WORK INSTRUCTION: Start at the line with "Proline in place of binder Leu103, with" in the records below, stop at the line with "Carrying aspartate in", and return every line in that span exactly, the two end lines included.

SOURCE DATA:
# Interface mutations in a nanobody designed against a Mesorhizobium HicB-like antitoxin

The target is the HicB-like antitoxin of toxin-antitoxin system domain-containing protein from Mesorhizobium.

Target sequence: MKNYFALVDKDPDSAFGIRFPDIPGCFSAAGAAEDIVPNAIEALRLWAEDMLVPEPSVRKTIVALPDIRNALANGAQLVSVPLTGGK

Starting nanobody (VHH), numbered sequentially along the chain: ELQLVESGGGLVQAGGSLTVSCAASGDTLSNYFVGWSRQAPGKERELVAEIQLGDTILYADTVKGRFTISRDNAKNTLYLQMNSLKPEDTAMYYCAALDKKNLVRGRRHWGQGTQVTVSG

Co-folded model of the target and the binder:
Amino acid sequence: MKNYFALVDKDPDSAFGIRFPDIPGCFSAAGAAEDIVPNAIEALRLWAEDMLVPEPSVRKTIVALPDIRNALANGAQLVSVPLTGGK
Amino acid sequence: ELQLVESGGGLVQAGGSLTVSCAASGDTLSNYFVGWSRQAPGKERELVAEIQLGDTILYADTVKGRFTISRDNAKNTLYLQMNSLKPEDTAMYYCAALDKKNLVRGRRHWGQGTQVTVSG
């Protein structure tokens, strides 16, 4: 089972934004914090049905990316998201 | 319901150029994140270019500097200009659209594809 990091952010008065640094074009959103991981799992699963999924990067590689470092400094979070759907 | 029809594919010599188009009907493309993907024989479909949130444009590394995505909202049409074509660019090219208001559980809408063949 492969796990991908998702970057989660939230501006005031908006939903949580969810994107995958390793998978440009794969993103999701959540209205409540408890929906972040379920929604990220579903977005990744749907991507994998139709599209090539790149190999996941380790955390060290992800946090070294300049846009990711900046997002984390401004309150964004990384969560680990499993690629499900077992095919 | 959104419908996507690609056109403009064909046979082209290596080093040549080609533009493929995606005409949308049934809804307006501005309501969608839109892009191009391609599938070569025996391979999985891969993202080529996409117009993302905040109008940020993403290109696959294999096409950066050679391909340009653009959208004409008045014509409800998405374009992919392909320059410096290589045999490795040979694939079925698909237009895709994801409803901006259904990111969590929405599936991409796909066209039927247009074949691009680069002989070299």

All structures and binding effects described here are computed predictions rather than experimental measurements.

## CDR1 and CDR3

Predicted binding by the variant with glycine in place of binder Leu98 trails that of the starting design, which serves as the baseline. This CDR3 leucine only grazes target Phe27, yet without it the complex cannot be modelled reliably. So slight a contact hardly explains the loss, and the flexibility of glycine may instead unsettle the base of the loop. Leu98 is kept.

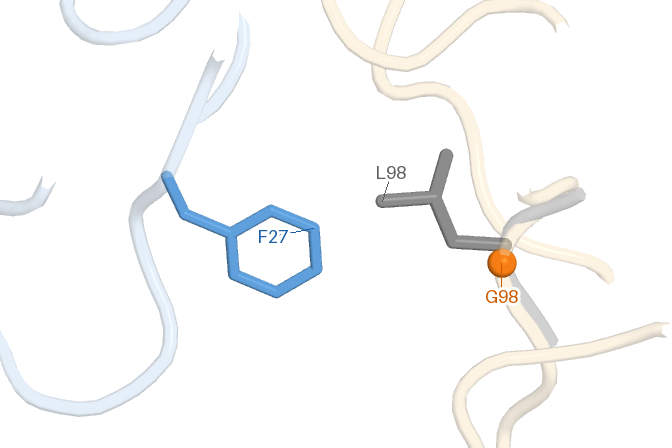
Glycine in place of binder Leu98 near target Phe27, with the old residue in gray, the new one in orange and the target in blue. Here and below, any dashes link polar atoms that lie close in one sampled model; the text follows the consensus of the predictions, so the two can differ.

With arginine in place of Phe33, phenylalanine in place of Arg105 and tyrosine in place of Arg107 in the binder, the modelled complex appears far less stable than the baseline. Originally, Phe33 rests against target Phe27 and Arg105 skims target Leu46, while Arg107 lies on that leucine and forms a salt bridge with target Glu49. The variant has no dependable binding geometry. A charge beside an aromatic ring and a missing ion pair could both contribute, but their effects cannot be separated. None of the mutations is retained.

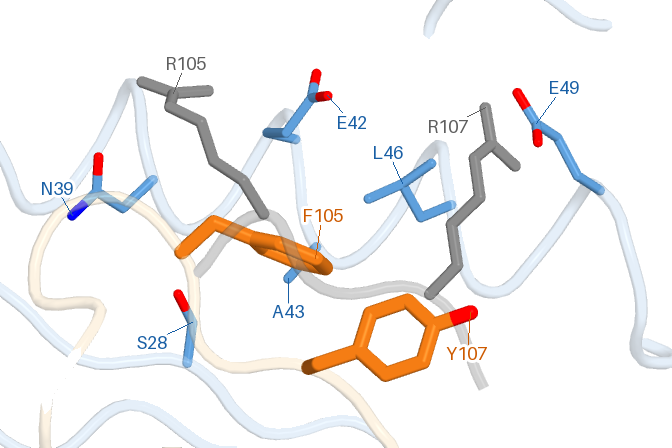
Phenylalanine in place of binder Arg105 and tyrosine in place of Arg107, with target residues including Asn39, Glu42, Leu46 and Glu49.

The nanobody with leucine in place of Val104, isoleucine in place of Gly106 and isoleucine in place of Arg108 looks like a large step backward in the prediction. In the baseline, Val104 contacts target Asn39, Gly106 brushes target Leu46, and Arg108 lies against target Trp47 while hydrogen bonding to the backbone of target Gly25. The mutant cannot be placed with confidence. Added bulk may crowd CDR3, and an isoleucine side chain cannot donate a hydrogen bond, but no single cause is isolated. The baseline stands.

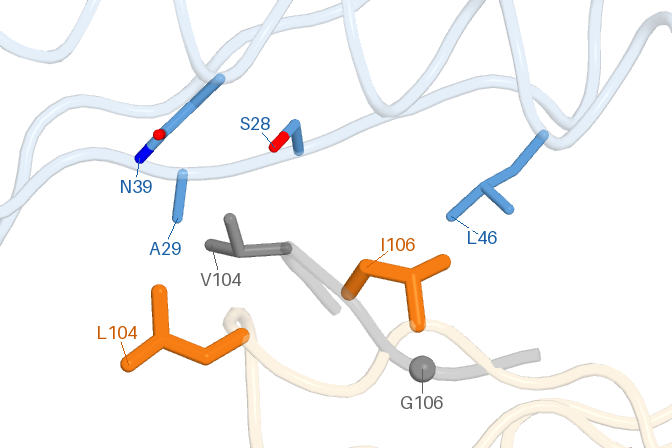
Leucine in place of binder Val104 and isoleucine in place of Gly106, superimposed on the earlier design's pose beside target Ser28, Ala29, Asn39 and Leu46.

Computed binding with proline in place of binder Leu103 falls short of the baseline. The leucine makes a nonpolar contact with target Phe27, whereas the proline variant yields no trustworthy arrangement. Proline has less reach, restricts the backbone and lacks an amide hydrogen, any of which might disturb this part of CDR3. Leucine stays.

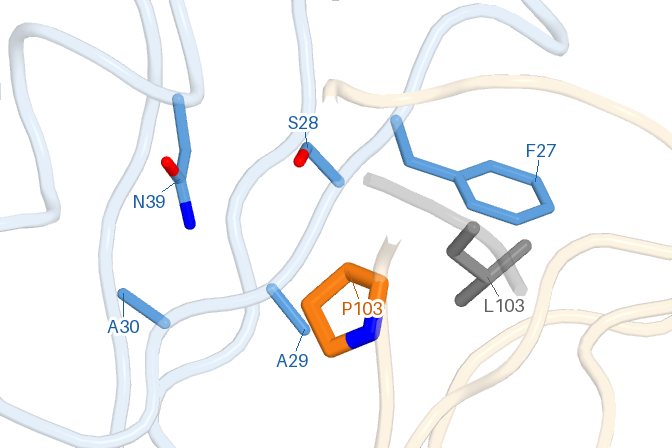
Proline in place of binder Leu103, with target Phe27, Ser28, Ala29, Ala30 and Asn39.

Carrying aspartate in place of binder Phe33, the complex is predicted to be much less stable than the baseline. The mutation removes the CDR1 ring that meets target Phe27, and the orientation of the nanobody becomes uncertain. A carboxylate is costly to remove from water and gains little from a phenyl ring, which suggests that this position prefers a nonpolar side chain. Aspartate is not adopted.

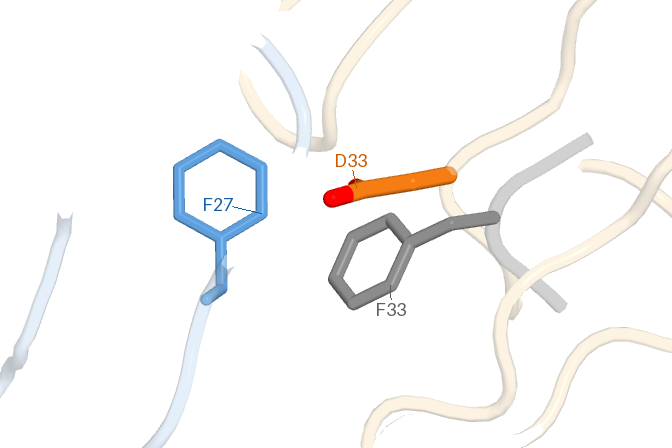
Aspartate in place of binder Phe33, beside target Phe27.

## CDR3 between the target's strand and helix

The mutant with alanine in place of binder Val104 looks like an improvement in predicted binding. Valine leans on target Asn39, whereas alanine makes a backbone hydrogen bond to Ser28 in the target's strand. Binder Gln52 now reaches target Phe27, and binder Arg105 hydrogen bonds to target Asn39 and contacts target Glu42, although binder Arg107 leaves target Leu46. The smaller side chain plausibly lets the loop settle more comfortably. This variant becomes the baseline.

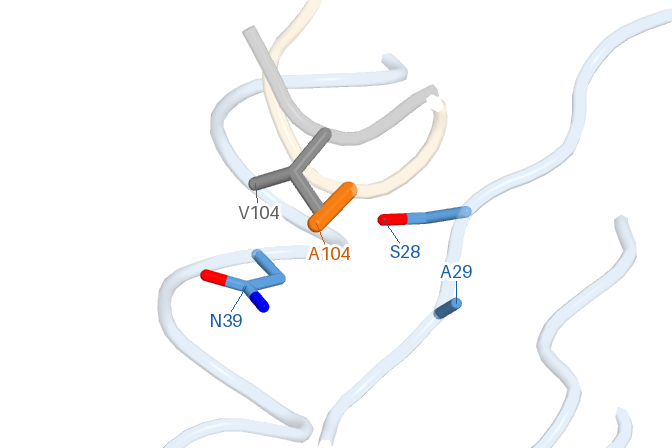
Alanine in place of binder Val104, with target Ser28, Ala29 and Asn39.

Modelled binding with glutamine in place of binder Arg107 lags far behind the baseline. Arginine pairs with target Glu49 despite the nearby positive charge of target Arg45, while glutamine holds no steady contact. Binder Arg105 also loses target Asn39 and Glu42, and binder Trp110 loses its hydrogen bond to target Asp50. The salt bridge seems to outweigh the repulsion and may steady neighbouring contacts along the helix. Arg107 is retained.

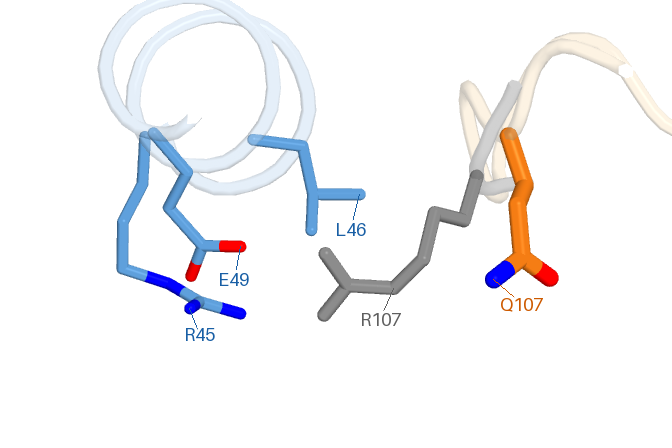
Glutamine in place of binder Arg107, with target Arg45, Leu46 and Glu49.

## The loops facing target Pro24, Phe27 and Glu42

* * *

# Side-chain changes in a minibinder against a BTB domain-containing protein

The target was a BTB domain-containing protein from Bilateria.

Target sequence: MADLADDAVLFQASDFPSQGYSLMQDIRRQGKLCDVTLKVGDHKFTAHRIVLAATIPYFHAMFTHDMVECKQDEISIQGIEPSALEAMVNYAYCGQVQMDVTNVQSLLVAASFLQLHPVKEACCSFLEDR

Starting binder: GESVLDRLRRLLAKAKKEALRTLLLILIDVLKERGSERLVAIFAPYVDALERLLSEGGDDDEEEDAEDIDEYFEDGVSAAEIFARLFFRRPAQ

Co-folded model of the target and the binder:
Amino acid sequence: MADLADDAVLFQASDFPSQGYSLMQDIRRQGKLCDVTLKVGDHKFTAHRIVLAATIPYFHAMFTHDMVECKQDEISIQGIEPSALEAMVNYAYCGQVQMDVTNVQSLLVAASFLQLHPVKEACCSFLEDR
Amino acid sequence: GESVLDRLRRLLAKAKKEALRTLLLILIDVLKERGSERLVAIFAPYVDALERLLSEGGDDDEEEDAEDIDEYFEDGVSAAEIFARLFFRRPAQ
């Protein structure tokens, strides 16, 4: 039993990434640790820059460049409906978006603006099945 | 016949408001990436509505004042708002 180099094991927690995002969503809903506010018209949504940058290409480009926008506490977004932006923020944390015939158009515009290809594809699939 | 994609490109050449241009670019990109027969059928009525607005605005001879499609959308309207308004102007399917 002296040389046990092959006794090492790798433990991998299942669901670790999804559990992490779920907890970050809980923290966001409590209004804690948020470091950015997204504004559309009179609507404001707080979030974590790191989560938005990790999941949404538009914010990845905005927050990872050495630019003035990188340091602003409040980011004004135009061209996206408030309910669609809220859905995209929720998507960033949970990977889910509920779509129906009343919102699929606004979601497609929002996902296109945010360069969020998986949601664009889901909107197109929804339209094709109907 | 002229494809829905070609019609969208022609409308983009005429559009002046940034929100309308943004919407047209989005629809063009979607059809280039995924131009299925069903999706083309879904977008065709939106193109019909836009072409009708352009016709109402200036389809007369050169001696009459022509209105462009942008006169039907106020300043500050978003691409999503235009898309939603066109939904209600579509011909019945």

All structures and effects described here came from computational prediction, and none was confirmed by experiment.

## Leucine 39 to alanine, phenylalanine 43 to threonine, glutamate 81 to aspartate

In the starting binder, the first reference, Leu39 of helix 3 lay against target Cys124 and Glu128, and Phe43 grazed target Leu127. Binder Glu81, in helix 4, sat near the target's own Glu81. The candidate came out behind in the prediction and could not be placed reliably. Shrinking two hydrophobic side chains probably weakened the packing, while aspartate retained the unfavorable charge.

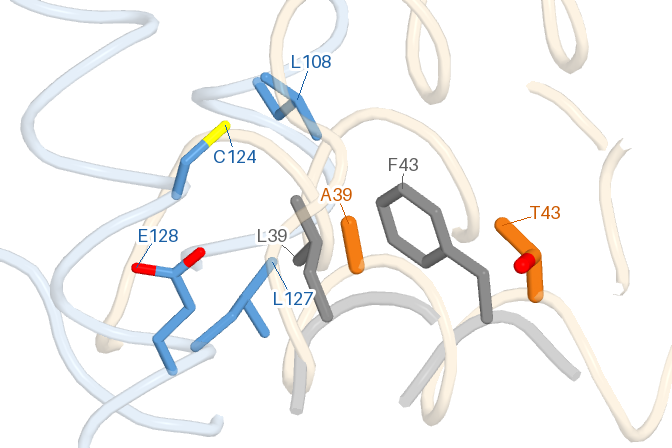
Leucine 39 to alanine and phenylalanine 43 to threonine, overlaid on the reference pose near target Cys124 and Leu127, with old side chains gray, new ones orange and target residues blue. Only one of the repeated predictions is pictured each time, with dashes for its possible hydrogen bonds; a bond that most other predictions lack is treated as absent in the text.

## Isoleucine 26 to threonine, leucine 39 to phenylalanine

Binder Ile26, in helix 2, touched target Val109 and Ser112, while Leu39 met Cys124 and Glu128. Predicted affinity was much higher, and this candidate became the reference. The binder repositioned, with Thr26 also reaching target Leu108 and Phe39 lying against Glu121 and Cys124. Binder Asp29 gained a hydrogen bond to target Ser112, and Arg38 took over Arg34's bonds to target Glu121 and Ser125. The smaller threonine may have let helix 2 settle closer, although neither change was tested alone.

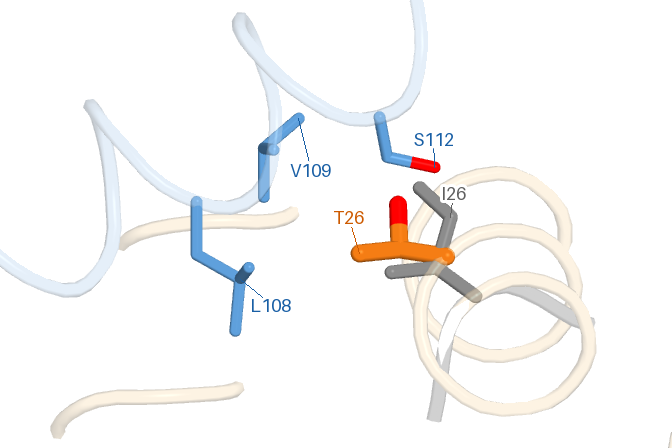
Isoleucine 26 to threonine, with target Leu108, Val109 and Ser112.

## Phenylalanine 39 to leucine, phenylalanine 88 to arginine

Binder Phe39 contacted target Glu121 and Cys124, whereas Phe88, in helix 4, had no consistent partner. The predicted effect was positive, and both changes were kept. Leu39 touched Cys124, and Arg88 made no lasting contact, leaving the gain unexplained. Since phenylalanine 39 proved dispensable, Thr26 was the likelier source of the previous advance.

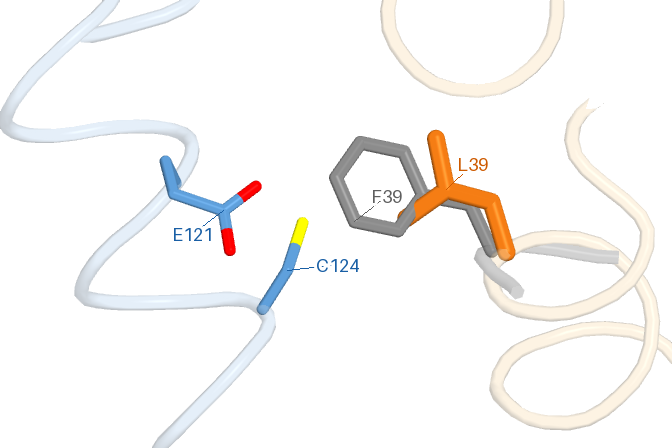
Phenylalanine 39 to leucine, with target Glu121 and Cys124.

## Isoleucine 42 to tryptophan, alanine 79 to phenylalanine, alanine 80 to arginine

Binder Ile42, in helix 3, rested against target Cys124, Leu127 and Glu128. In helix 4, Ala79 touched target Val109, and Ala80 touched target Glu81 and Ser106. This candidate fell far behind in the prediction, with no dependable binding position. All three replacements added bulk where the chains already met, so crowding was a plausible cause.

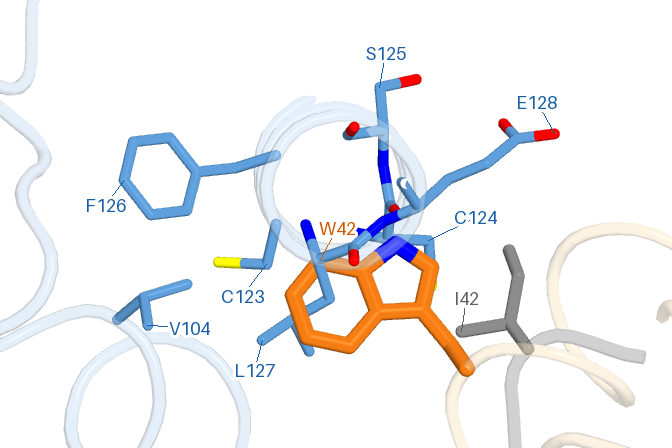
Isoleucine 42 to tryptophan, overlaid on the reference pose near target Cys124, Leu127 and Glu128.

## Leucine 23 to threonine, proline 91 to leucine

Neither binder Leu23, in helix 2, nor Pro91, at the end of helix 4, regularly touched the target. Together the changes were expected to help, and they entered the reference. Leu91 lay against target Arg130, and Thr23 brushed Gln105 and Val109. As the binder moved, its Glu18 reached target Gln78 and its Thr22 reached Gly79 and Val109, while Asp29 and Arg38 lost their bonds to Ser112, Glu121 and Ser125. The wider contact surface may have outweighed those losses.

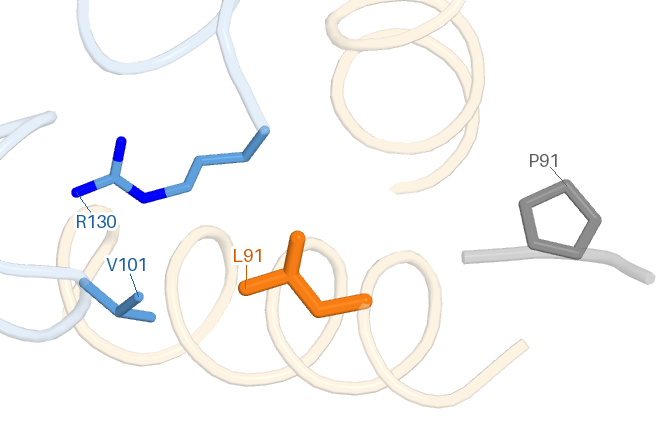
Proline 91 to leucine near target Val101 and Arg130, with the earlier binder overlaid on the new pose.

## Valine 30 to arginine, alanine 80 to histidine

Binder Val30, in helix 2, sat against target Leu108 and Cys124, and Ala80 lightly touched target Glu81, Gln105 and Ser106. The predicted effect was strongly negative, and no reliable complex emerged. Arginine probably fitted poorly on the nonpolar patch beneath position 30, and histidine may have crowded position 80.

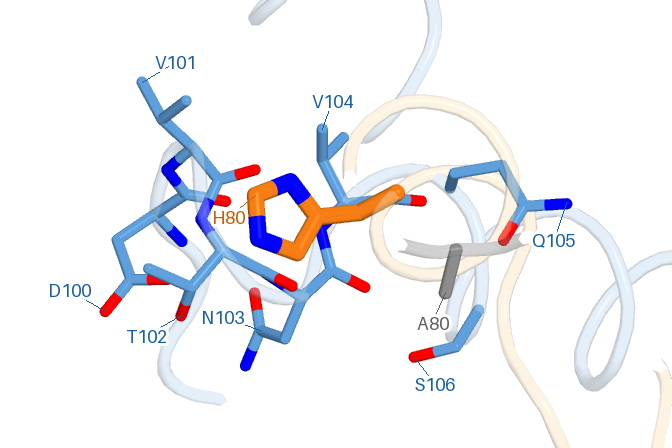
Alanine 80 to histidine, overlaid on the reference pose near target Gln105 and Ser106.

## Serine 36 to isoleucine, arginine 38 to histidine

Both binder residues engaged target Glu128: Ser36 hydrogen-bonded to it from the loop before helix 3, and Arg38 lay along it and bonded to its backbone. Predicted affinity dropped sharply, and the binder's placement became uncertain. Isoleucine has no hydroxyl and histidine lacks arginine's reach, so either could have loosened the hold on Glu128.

SOLUTION FOR THIS EXERCISE:
Proline in place of binder Leu103, with target Phe27, Ser28, Ala29, Ala30 and Asn39.

Carrying aspartate in place of binder Phe33, the complex is predicted to be much less stable than the baseline. The mutation removes the CDR1 ring that meets target Phe27, and the orientation of the nanobody becomes uncertain. A carboxylate is costly to remove from water and gains little from a phenyl ring, which suggests that this position prefers a nonpolar side chain. Aspartate is not adopted.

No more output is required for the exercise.